Formazione Finanziata

Fondir: le tipologie di piani finanziabili con l’Avviso 06/2024

18/01/2025
Ilaria Bucataio

Dalla formazione linguistica ai percorsi di alta formazione: vediamo insieme quali sono le tipologie di Piani formativi finanziabili e le tematiche ammesse per i dirigenti delle imprese Creditizio-Finanziarie e Assicurative attraverso il nuovo Avviso recentemente pubblicato da Fondir. Se siete tra le aziende aderenti che sono interessate ad accedere ai voucher messi a disposizione, sarà importante rispettare obiettivi e contenuti dei piani formativi. 

L’Avviso Open Voucher 6/2024 di Fondir è dedicato in maniera specifica alle aziende dei settori Creditizio-Finanziario e Assicurativo che sono alla ricerca di finanziamenti e opportunità in cui inserire percorsi formativi individuali per i propri dirigenti. Un investimento, quello nella formazione dei leader dell’impresa, che è strategico e necessario.

Avviso 06/2024: tutti i piani finanziabili

I piani formativi che vengono presentati, per poter essere finanziati, devono essere rigorosamente individuali e possono comunque essere impostati secondo quanto segue:

Corsi one-to-one: sessioni formative personalizzate e progettate in maniera specifica per il dirigente.
Master e percorsi di alta formazione: programmi accademici avanzati per aggiornare o fare un upgrade delle competenze.
Seminari e workshop: eventi formativi intensivi su specifici temi di interesse professionale.

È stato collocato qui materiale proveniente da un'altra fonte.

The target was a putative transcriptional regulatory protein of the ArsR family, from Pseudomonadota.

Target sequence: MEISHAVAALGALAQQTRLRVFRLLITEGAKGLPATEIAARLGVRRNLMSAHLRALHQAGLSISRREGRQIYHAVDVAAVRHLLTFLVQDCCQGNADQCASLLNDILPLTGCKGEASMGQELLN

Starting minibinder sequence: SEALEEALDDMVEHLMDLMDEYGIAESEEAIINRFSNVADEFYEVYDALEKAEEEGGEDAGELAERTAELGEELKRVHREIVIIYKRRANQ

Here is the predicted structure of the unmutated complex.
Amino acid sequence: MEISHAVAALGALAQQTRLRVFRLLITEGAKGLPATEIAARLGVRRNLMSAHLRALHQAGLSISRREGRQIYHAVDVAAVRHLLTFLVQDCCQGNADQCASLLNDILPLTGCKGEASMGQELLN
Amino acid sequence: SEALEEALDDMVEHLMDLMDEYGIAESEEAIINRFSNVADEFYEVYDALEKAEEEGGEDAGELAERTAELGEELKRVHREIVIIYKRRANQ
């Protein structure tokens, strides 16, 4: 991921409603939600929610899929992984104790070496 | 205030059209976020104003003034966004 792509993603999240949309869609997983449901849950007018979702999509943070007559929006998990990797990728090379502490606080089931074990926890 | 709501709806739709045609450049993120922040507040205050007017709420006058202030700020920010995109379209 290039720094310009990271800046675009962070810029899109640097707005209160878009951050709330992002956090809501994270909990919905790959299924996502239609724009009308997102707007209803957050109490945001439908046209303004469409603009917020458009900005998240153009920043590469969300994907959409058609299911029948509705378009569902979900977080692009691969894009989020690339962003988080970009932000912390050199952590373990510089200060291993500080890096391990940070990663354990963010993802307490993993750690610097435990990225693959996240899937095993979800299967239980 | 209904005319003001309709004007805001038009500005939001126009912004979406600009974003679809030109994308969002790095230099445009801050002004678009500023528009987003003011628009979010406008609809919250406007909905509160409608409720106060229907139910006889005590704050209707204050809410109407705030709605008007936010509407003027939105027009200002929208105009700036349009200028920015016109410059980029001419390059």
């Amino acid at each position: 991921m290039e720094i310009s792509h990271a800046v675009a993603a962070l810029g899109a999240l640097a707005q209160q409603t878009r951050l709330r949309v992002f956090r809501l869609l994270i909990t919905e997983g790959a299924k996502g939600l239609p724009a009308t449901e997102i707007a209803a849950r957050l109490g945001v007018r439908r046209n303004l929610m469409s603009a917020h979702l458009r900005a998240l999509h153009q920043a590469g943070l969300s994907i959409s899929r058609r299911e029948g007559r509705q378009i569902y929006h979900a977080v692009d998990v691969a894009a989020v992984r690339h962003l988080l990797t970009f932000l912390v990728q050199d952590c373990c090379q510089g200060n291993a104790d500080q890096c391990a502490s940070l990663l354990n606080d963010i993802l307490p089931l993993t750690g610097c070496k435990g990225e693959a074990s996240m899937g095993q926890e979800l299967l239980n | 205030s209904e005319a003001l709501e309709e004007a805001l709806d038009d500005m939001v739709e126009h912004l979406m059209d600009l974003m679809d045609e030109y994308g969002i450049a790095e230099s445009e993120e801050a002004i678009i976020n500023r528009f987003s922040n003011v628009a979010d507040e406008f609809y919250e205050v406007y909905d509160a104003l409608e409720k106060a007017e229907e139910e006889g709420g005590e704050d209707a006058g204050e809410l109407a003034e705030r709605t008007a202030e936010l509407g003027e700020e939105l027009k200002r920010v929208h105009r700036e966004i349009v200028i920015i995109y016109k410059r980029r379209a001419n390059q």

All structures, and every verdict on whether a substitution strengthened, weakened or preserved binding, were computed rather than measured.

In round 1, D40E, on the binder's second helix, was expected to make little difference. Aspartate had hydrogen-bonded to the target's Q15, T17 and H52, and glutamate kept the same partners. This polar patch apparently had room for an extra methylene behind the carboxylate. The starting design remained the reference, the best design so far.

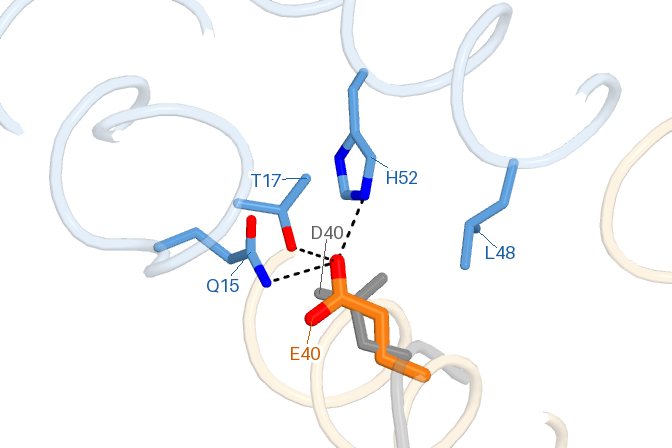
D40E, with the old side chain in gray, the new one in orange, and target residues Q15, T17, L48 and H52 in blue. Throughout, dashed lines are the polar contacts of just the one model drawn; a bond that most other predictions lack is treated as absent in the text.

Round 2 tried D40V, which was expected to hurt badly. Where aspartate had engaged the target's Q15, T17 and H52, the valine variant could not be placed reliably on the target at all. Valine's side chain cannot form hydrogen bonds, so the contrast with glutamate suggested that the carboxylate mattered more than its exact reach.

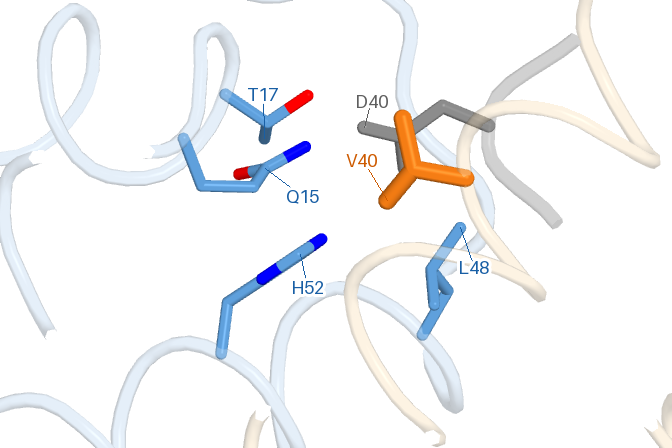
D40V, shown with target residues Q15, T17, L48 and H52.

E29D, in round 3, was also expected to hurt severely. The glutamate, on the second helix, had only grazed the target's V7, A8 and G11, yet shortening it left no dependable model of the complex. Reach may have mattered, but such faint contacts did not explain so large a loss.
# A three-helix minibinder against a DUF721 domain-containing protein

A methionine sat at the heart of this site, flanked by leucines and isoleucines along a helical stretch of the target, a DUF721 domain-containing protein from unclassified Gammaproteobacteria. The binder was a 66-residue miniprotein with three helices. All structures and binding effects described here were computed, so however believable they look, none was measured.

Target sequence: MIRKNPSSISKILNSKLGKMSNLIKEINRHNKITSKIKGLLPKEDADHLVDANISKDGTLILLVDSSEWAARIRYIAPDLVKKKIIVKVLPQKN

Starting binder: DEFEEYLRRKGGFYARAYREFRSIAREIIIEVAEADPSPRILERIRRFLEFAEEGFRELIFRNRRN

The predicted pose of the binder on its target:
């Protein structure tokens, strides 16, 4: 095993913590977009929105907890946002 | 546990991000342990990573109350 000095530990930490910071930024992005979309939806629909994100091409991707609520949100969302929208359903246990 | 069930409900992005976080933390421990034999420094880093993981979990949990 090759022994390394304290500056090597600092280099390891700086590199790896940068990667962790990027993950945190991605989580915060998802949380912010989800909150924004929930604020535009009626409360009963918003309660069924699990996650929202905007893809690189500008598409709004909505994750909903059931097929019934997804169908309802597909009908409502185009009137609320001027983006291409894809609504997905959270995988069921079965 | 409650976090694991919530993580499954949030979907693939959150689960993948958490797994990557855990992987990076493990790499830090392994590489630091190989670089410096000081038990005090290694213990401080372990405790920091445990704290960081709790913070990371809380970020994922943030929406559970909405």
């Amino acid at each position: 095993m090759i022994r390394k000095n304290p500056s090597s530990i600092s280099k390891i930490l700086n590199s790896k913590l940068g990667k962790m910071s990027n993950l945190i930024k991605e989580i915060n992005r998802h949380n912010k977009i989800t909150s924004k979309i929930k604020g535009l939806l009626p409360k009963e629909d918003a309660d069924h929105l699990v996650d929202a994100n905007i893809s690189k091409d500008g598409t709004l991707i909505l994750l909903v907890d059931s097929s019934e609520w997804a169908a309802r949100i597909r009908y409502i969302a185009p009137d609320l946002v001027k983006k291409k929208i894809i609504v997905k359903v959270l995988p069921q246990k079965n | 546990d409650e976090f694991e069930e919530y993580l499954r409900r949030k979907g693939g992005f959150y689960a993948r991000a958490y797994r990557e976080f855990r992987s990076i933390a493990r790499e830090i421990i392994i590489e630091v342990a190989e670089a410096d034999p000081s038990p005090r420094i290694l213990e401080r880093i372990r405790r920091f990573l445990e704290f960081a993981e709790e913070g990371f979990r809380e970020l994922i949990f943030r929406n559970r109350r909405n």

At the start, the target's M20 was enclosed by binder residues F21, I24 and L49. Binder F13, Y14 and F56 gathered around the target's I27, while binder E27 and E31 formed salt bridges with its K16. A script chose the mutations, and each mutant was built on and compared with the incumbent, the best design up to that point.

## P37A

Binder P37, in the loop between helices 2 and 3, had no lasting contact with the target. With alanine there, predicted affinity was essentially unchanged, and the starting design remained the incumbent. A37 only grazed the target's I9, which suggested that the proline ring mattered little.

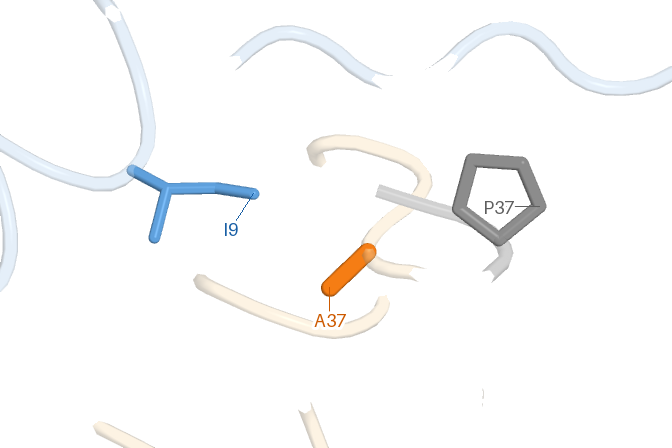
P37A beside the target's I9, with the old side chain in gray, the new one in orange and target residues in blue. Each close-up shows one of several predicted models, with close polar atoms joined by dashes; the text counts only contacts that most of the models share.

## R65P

Qualsiasi sia la modalità scelta, è necessario che ogni piano formativo sia essere concordato con una struttura accreditata e acquistato attraverso un contratto conforme alle disposizioni dell’Avviso. Questo per quanto riguarda la modalità di erogazione della formazione, ma l’Avviso 06/2024 di Fondir indica con precisione anche quali sono le tematiche sulle quali sarà necessario concentrarsi.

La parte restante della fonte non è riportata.